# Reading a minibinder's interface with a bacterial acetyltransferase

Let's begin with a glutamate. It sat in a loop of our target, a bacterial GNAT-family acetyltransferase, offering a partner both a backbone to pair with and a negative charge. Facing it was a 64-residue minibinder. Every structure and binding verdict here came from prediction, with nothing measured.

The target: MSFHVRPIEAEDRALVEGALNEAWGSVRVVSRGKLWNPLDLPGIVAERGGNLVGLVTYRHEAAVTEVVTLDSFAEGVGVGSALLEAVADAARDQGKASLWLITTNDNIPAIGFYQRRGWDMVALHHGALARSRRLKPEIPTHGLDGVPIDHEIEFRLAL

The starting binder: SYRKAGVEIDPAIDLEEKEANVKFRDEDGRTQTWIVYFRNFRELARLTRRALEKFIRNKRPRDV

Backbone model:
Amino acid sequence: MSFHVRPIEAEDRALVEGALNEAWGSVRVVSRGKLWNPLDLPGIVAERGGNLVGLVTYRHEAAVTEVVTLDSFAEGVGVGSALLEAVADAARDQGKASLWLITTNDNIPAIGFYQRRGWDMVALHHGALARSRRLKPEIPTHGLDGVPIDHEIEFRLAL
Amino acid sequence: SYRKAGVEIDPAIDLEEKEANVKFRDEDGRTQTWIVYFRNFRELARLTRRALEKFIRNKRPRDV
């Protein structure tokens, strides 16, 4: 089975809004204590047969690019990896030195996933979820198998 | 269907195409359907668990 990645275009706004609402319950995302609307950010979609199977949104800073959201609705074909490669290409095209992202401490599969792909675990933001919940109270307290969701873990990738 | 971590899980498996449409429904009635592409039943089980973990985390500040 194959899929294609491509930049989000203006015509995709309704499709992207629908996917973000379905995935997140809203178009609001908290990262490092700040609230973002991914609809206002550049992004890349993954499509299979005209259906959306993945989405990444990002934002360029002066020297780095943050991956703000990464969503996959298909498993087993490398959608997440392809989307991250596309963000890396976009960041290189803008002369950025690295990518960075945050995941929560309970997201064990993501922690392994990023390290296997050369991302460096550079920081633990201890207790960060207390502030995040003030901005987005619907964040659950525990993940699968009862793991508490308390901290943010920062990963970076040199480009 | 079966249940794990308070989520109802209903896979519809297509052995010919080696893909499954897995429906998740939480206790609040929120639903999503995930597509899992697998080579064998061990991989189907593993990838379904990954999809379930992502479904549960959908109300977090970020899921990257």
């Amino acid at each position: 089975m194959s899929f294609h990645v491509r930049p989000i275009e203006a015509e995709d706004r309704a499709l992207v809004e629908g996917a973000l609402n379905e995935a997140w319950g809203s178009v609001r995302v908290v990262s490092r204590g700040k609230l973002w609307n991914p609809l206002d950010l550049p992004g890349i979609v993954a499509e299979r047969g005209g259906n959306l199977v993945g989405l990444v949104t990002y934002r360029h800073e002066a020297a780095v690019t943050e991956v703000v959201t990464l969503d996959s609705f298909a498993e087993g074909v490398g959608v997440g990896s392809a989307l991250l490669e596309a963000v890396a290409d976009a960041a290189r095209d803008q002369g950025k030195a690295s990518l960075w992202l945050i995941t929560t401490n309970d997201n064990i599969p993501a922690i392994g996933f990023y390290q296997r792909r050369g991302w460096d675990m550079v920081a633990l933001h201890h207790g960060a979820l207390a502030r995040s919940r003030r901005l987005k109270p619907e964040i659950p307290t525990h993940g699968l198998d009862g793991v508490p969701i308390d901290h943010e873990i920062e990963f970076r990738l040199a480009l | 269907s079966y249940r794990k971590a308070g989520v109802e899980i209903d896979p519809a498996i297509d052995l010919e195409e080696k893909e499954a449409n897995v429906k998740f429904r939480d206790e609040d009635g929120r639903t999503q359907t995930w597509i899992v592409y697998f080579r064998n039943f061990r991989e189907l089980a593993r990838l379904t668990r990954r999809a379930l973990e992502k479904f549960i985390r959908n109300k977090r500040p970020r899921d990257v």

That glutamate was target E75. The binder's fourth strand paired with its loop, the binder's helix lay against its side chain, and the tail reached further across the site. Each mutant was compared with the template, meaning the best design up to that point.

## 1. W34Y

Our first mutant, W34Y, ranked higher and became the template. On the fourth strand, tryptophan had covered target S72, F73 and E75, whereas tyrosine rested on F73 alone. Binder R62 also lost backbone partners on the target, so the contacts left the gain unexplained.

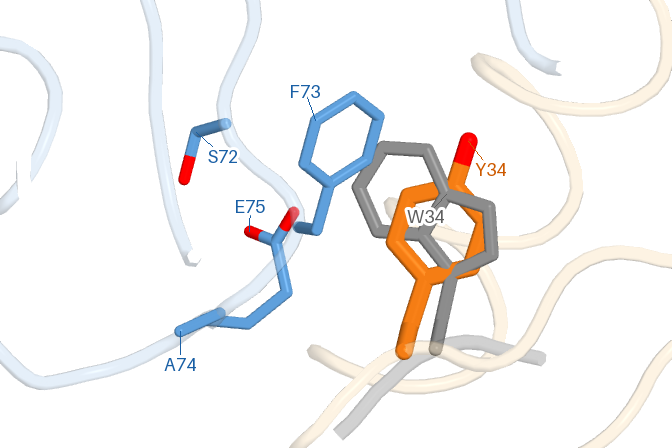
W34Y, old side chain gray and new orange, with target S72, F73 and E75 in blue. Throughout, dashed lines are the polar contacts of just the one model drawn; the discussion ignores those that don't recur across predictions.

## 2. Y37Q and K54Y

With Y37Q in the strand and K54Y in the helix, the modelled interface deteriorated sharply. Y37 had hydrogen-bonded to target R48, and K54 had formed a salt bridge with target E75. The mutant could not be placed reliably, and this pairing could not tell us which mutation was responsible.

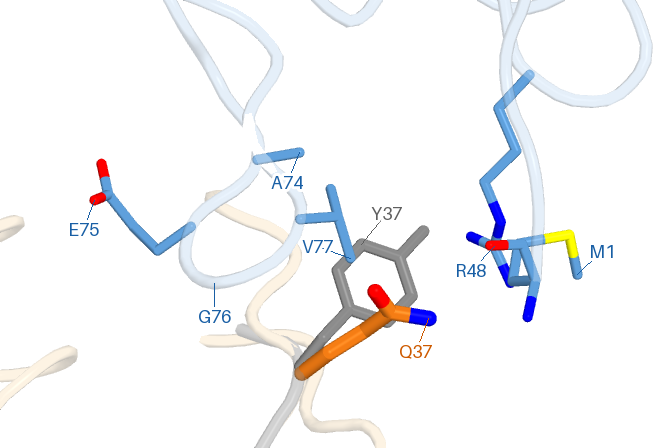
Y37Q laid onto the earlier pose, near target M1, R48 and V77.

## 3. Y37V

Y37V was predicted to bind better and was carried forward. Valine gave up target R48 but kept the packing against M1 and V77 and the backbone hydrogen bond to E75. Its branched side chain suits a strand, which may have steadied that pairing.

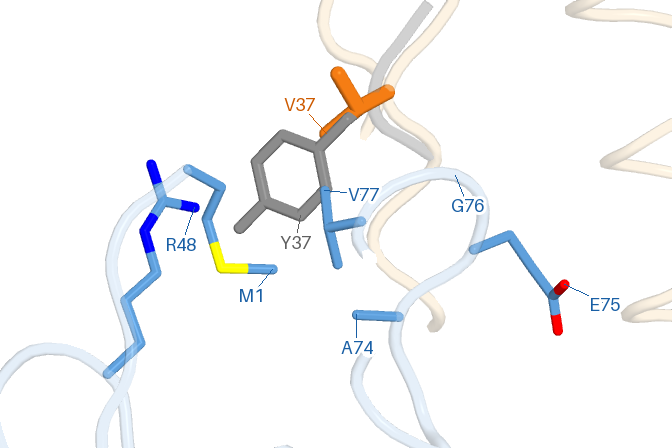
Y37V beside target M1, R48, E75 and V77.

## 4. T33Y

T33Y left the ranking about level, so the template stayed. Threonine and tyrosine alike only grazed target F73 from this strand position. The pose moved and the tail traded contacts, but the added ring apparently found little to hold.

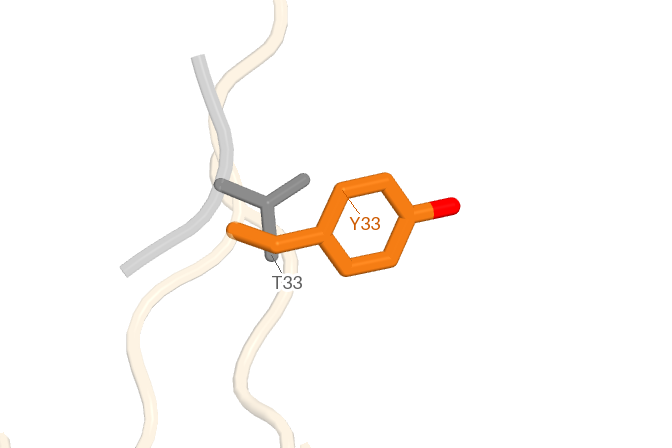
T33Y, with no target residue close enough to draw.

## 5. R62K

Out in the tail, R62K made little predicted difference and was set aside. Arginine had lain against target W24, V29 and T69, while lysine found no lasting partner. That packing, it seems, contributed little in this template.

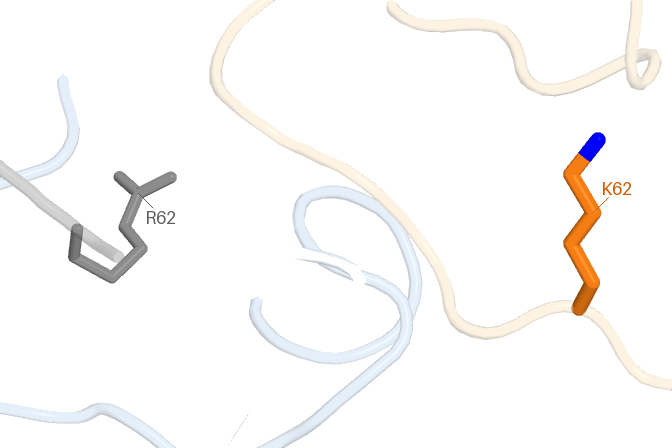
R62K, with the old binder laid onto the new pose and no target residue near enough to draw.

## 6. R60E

★ ★ ★ ★ ★

About this exercise ->
Type out the data above again exactly as written, minus the images.

Output below ->
# Reading a minibinder's interface with a bacterial acetyltransferase

Let's begin with a glutamate. It sat in a loop of our target, a bacterial GNAT-family acetyltransferase, offering a partner both a backbone to pair with and a negative charge. Facing it was a 64-residue minibinder. Every structure and binding verdict here came from prediction, with nothing measured.

The target: MSFHVRPIEAEDRALVEGALNEAWGSVRVVSRGKLWNPLDLPGIVAERGGNLVGLVTYRHEAAVTEVVTLDSFAEGVGVGSALLEAVADAARDQGKASLWLITTNDNIPAIGFYQRRGWDMVALHHGALARSRRLKPEIPTHGLDGVPIDHEIEFRLAL

The starting binder: SYRKAGVEIDPAIDLEEKEANVKFRDEDGRTQTWIVYFRNFRELARLTRRALEKFIRNKRPRDV

Backbone model:
Amino acid sequence: MSFHVRPIEAEDRALVEGALNEAWGSVRVVSRGKLWNPLDLPGIVAERGGNLVGLVTYRHEAAVTEVVTLDSFAEGVGVGSALLEAVADAARDQGKASLWLITTNDNIPAIGFYQRRGWDMVALHHGALARSRRLKPEIPTHGLDGVPIDHEIEFRLAL
Amino acid sequence: SYRKAGVEIDPAIDLEEKEANVKFRDEDGRTQTWIVYFRNFRELARLTRRALEKFIRNKRPRDV
């Protein structure tokens, strides 16, 4: 089975809004204590047969690019990896030195996933979820198998 | 269907195409359907668990 990645275009706004609402319950995302609307950010979609199977949104800073959201609705074909490669290409095209992202401490599969792909675990933001919940109270307290969701873990990738 | 971590899980498996449409429904009635592409039943089980973990985390500040 194959899929294609491509930049989000203006015509995709309704499709992207629908996917973000379905995935997140809203178009609001908290990262490092700040609230973002991914609809206002550049992004890349993954499509299979005209259906959306993945989405990444990002934002360029002066020297780095943050991956703000990464969503996959298909498993087993490398959608997440392809989307991250596309963000890396976009960041290189803008002369950025690295990518960075945050995941929560309970997201064990993501922690392994990023390290296997050369991302460096550079920081633990201890207790960060207390502030995040003030901005987005619907964040659950525990993940699968009862793991508490308390901290943010920062990963970076040199480009 | 079966249940794990308070989520109802209903896979519809297509052995010919080696893909499954897995429906998740939480206790609040929120639903999503995930597509899992697998080579064998061990991989189907593993990838379904990954999809379930992502479904549960959908109300977090970020899921990257």
């Amino acid at each position: 089975m194959s899929f294609h990645v491509r930049p989000i275009e203006a015509e995709d706004r309704a499709l992207v809004e629908g996917a973000l609402n379905e995935a997140w319950g809203s178009v609001r995302v908290v990262s490092r204590g700040k609230l973002w609307n991914p609809l206002d950010l550049p992004g890349i979609v993954a499509e299979r047969g005209g259906n959306l199977v993945g989405l990444v949104t990002y934002r360029h800073e002066a020297a780095v690019t943050e991956v703000v959201t990464l969503d996959s609705f298909a498993e087993g074909v490398g959608v997440g990896s392809a989307l991250l490669e596309a963000v890396a290409d976009a960041a290189r095209d803008q002369g950025k030195a690295s990518l960075w992202l945050i995941t929560t401490n309970d997201n064990i599969p993501a922690i392994g996933f990023y390290q296997r792909r050369g991302w460096d675990m550079v920081a633990l933001h201890h207790g960060a979820l207390a502030r995040s919940r003030r901005l987005k109270p619907e964040i659950p307290t525990h993940g699968l198998d009862g793991v508490p969701i308390d901290h943010e873990i920062e990963f970076r990738l040199a480009l | 269907s079966y249940r794990k971590a308070g989520v109802e899980i209903d896979p519809a498996i297509d052995l010919e195409e080696k893909e499954a449409n897995v429906k998740f429904r939480d206790e609040d009635g929120r639903t999503q359907t995930w597509i899992v592409y697998f080579r064998n039943f061990r991989e189907l089980a593993r990838l379904t668990r990954r999809a379930l973990e992502k479904f549960i985390r959908n109300k977090r500040p970020r899921d990257v």

That glutamate was target E75. The binder's fourth strand paired with its loop, the binder's helix lay against its side chain, and the tail reached further across the site. Each mutant was compared with the template, meaning the best design up to that point.

## 1. W34Y

Our first mutant, W34Y, ranked higher and became the template. On the fourth strand, tryptophan had covered target S72, F73 and E75, whereas tyrosine rested on F73 alone. Binder R62 also lost backbone partners on the target, so the contacts left the gain unexplained.

W34Y, old side chain gray and new orange, with target S72, F73 and E75 in blue. Throughout, dashed lines are the polar contacts of just the one model drawn; the discussion ignores those that don't recur across predictions.

## 2. Y37Q and K54Y

With Y37Q in the strand and K54Y in the helix, the modelled interface deteriorated sharply. Y37 had hydrogen-bonded to target R48, and K54 had formed a salt bridge with target E75. The mutant could not be placed reliably, and this pairing could not tell us which mutation was responsible.

Y37Q laid onto the earlier pose, near target M1, R48 and V77.

## 3. Y37V

Y37V was predicted to bind better and was carried forward. Valine gave up target R48 but kept the packing against M1 and V77 and the backbone hydrogen bond to E75. Its branched side chain suits a strand, which may have steadied that pairing.

Y37V beside target M1, R48, E75 and V77.

## 4. T33Y

T33Y left the ranking about level, so the template stayed. Threonine and tyrosine alike only grazed target F73 from this strand position. The pose moved and the tail traded contacts, but the added ring apparently found little to hold.

T33Y, with no target residue close enough to draw.

## 5. R62K

Out in the tail, R62K made little predicted difference and was set aside. Arginine had lain against target W24, V29 and T69, while lysine found no lasting partner. That packing, it seems, contributed little in this template.

R62K, with the old binder laid onto the new pose and no target residue near enough to draw.

## 6. R60E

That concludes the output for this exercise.